Items listed in a dataset
───
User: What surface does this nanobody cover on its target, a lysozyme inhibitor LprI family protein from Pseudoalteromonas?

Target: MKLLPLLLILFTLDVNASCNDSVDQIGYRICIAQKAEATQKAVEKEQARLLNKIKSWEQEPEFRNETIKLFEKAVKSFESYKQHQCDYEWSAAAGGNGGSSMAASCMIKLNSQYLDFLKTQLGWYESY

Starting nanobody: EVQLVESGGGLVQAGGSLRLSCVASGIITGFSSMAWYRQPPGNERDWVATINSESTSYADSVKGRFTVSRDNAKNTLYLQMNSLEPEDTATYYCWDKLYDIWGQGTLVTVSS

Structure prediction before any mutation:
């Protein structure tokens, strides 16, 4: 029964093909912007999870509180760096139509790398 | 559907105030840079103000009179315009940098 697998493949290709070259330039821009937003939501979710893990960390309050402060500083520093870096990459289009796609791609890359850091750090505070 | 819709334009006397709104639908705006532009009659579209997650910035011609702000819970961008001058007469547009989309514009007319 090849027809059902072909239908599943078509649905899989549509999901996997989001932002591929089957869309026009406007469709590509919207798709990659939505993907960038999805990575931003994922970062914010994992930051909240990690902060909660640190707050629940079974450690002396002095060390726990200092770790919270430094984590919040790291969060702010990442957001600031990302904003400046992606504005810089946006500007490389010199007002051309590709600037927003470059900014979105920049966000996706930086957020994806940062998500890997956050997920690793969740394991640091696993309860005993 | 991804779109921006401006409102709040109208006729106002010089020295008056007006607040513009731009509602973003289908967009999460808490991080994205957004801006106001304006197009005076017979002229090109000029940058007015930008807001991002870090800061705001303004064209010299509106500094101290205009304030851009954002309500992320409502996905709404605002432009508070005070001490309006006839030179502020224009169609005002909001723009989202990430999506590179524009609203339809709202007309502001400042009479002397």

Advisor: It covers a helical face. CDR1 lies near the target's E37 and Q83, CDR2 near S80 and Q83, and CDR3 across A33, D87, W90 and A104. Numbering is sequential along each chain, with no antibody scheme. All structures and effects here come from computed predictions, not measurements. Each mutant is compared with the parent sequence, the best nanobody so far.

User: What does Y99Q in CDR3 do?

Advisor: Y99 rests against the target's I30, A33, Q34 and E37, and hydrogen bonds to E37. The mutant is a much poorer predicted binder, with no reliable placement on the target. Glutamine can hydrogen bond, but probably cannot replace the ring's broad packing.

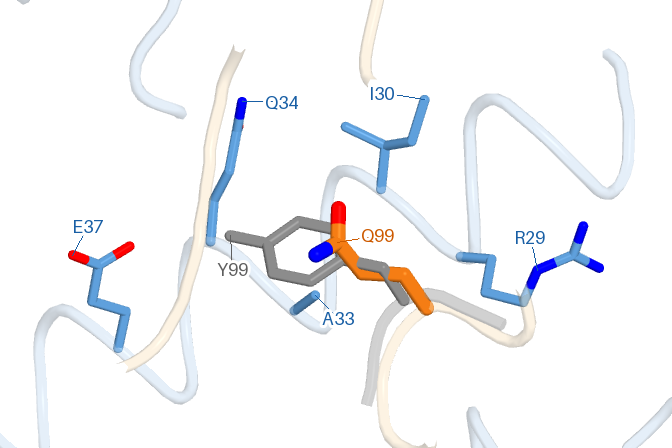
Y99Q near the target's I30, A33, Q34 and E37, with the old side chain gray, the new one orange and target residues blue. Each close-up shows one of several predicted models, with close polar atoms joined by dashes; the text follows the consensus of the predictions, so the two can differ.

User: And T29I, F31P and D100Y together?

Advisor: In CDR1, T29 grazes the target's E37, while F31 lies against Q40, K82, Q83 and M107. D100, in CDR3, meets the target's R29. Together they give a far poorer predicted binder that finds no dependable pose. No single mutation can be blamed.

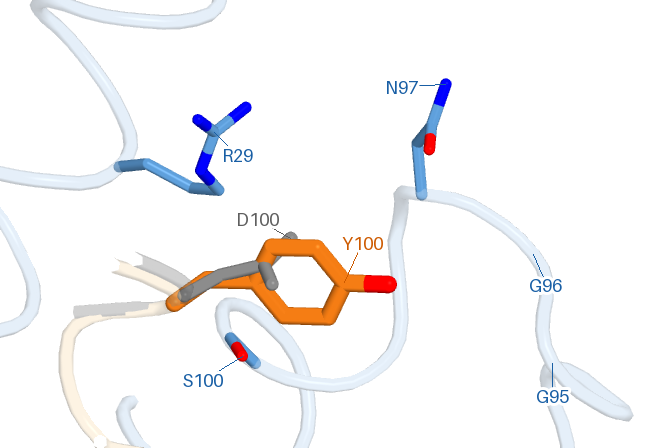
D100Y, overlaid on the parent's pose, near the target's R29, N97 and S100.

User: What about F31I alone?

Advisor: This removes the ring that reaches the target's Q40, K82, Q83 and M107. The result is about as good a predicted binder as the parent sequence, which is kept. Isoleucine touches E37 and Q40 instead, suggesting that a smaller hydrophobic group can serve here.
───
* _Task requirements_: Show the lines above that have the word "sequence".

* _Exercise solution_:
Advisor: It covers a helical face. CDR1 lies near the target's E37 and Q83, CDR2 near S80 and Q83, and CDR3 across A33, D87, W90 and A104. Numbering is sequential along each chain, with no antibody scheme. All structures and effects here come from computed predictions, not measurements. Each mutant is compared with the parent sequence, the best nanobody so far.
Advisor: This removes the ring that reaches the target's Q40, K82, Q83 and M107. The result is about as good a predicted binder as the parent sequence, which is kept. Isoleucine touches E37 and Q40 instead, suggesting that a smaller hydrophobic group can serve here.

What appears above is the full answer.